Mr. Speaker, I want to point out a couple of items in the bill that bother me and that would make me want to support the amendments to the bill.
I noticed in the agency part of the bill that the minister in Motion No. 72 has actually moved to delete 10 lines on page 17. It appears to me that she is endorsing the conflict of interest part of this agency that we are fighting against. In other words, she would be endorsing the fact that anyone who sat on a pharmaceutical board, who was involved in research and could make a profit from the bill, would be allowed to do so with that particular deletion. I would have to look for a lot of clarification on that before I could consider that to be a good amendment.
I believe that conflict of interest to this House is an issue that we all take extremely seriously and that we should look at in the light that whether it is upcoming legislation that involves corporate donations or whether it is a simple thing like a ticket to a hockey game from a corporate sponsor for a member of Parliament, a person may ask “What is the next thing?”.

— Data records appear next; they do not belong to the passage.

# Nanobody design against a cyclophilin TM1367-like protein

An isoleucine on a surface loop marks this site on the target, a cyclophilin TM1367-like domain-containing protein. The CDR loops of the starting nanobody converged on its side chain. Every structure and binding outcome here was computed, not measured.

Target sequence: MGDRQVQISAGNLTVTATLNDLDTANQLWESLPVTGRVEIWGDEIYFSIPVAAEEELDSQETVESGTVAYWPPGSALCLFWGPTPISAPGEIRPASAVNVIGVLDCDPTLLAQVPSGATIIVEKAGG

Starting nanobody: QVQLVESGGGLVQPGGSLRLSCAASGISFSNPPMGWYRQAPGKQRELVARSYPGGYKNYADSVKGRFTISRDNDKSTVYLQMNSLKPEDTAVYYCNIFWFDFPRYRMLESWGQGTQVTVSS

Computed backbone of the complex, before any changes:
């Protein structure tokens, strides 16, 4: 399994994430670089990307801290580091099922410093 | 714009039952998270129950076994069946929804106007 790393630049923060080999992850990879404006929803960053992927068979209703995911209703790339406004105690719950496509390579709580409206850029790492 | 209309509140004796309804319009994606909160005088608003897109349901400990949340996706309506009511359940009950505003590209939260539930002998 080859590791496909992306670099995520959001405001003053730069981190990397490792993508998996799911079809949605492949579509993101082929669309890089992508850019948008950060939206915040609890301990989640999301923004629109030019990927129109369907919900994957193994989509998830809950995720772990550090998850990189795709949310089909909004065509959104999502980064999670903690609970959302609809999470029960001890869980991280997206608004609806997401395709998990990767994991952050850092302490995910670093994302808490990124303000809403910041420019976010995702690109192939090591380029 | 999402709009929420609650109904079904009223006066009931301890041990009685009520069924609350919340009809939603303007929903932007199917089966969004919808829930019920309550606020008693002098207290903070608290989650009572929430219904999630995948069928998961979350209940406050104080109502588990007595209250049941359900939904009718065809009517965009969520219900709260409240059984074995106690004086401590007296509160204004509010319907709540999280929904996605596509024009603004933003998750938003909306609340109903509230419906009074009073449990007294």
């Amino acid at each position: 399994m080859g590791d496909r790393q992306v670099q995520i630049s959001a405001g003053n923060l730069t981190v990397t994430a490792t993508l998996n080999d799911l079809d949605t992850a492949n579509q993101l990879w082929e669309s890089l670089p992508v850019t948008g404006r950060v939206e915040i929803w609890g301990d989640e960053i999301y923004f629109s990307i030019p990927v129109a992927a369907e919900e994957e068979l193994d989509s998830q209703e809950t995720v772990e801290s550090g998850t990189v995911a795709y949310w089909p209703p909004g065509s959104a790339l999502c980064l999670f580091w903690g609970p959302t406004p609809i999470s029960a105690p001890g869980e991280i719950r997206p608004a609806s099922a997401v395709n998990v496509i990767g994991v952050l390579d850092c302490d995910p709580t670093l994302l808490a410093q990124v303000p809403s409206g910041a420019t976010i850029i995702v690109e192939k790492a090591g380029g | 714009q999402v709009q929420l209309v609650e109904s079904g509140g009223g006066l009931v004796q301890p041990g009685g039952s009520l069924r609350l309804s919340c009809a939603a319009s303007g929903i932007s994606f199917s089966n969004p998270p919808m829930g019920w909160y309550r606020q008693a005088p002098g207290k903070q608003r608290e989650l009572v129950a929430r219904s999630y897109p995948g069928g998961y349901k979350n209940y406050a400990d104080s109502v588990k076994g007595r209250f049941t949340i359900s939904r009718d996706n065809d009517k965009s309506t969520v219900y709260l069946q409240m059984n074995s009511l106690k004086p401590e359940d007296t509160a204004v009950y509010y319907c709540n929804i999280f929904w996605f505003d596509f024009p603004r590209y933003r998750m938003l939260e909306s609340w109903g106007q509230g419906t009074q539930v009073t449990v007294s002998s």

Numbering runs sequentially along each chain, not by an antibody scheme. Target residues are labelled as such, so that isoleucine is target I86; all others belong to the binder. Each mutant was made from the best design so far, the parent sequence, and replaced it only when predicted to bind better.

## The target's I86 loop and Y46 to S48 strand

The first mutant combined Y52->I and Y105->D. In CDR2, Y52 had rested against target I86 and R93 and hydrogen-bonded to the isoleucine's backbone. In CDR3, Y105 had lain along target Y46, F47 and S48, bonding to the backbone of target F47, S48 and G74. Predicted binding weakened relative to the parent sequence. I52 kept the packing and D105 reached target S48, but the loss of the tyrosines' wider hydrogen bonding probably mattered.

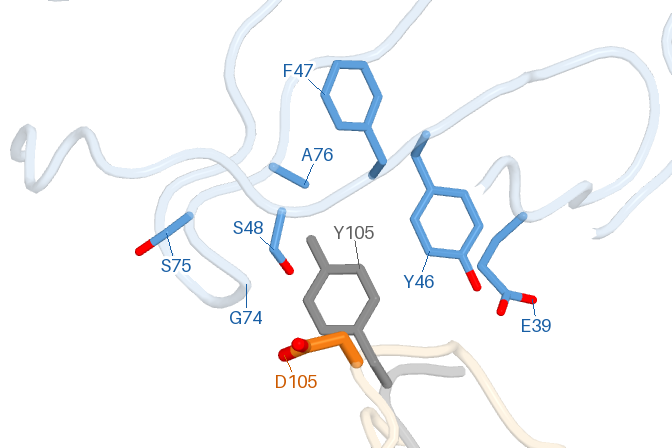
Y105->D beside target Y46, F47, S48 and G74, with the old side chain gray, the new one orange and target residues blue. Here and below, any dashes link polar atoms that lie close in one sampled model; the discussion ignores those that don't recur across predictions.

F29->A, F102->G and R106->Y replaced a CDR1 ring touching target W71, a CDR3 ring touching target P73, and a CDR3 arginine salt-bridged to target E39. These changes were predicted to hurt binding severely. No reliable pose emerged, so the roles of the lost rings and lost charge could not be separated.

According to what I read in Motion No. 72, “That Bill C-13, in Clause 26, be amended by deleting lines 10 to 17 on page 17”, it would allow conflicts of interest among the board. I do not think that is right.
I also want to comment on the standardization, the forms and the agency that would be being formed here: the terms, conditions, options and so forth in Motion No. 55 in the name of the member for Mississauga South. The motion includes:
details on the option to give embryos up for adoption; and
the facts related to what percentage of embryos donated for embryonic stem cell research are likely to produce stem cell lines that would meet the research quality requirements.
I have an adopted daughter. We have spent an inherent amount of time being private detectives trying to find out her history. No history is available, at least none that I know of. I searched everything from the birth mother's OHIP number, the old Ontario hospital insurance number, to searching CPIC to see if the person has a driver's licence but none of those exist. I have gone down the path of trying to find the history of someone in my own family. It is for their information not for mine. I am quite happy to accept everyone as they are.
However the fact is that she wants to know her lineage, her roots and what the possible connections could be genetically that cause us to be in certain forms, such as whether one keeps a good head of hair, like the member from Calgary, whether one is bald, or whether one is allergic to peas or to something else. Some of these things cannot be found out until it actually happens, whereas if there is genetic information available one can be on the lookout for it.
In my own case, all the men in the O'Reilly family, previous to me coming along, all died in their late forties and early fifties. No one knew why until we researched it and found out that there was a genetic problem that sets in around the age of 45 to 47 where blood pressure starts to elevate. Back in the forties and fifties blood pressure was not something that anyone looked at as a problem. Being able to trace that, knowing what to look for, seeking the proper medication and doing the things that can be done, we can preserve and make our lives longer.
I am most interested in the fact that transparency not be removed from the bill, that it be very transparent and that people will be allowed to know the health and the history of their parents.
As we go through the bill and the amendments to it, we should keep in mind that this bill deals with life itself. It deals with the reproduction of human beings. It deals with what can happen with the recent scandal over Clonaid and those people who pretended they cloned someone. We need to make sure that when we examine the bill that we examine it all the way through and that we look at every clause, not taking a particular line because someone is a right wing fanatic, or someone is a religious lunatic, or someone is maybe standing up for the rights of the unborn.
We have to look at the rights of people who, like myself, have adopted children. I think those children have a right to know their background. They have a right to know what they can expect in their growing years and what they can expect to find out from their genetics.
In conclusion, I just want the House to know, and certainly the people who have phoned my office with concerns about the bill, that we are reading it and going through it line by line. I look forward to debating Group No. 2, which, by the way, I cannot read because it is messed up. I hope we get to the bottom of that and find out that it is placed properly. I seconded the motions from the member for Mississauga South. I did it not just to fill in the numbers but because I believe in what he has brought forward.